» Description of the task:
All lines in the entries below that hold "predicted" make up the answer.

» Data supplied:
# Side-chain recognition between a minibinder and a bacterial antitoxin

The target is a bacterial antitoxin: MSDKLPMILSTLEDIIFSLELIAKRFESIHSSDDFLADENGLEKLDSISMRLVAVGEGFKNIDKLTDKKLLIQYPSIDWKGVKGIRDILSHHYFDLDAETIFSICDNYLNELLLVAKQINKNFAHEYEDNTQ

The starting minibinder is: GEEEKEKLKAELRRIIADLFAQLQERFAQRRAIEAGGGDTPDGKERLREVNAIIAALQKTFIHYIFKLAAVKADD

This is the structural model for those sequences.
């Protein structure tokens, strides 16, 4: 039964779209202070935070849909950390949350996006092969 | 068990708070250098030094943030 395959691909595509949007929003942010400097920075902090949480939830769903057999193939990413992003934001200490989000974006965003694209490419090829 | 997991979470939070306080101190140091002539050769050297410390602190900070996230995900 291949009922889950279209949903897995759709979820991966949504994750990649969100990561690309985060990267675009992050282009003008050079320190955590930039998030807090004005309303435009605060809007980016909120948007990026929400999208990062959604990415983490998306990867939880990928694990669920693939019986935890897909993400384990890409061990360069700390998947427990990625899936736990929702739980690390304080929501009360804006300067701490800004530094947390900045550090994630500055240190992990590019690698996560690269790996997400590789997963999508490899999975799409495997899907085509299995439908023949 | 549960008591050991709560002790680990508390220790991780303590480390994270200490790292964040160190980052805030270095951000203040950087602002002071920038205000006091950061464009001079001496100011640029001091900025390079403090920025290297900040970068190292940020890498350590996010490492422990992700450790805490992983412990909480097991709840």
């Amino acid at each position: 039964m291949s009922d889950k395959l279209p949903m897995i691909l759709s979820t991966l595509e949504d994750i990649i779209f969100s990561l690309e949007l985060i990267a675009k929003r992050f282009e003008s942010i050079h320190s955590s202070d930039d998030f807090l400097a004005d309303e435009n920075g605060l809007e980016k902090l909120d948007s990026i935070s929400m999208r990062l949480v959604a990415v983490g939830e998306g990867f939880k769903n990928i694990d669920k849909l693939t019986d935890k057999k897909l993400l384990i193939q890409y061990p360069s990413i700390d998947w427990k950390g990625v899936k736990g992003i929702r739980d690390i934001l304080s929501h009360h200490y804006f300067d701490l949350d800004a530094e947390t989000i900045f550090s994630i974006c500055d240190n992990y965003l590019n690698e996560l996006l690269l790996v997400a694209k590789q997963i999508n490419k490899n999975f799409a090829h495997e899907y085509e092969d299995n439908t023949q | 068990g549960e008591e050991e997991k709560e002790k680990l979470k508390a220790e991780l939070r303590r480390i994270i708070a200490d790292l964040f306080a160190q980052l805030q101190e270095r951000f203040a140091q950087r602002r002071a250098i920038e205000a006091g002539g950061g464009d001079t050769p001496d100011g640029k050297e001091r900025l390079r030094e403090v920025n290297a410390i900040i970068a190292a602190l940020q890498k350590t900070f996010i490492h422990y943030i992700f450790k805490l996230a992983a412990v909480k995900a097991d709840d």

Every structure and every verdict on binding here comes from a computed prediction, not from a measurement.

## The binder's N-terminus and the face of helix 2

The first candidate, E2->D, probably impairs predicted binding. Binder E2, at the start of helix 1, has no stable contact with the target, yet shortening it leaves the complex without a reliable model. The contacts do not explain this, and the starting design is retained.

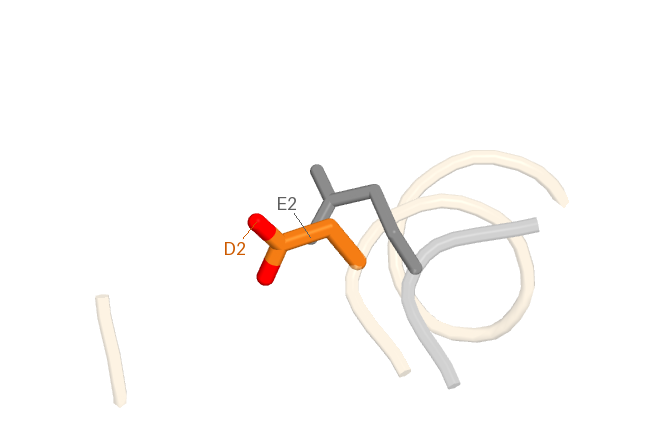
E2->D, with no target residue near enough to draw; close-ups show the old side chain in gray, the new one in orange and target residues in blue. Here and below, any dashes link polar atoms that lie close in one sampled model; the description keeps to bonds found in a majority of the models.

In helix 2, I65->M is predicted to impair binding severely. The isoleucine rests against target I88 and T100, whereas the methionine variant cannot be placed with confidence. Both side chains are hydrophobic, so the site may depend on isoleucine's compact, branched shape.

» The completed task:
The first candidate, E2->D, probably impairs predicted binding. Binder E2, at the start of helix 1, has no stable contact with the target, yet shortening it leaves the complex without a reliable model. The contacts do not explain this, and the starting design is retained.
In helix 2, I65->M is predicted to impair binding severely. The isoleucine rests against target I88 and T100, whereas the methionine variant cannot be placed with confidence. Both side chains are hydrophobic, so the site may depend on isoleucine's compact, branched shape.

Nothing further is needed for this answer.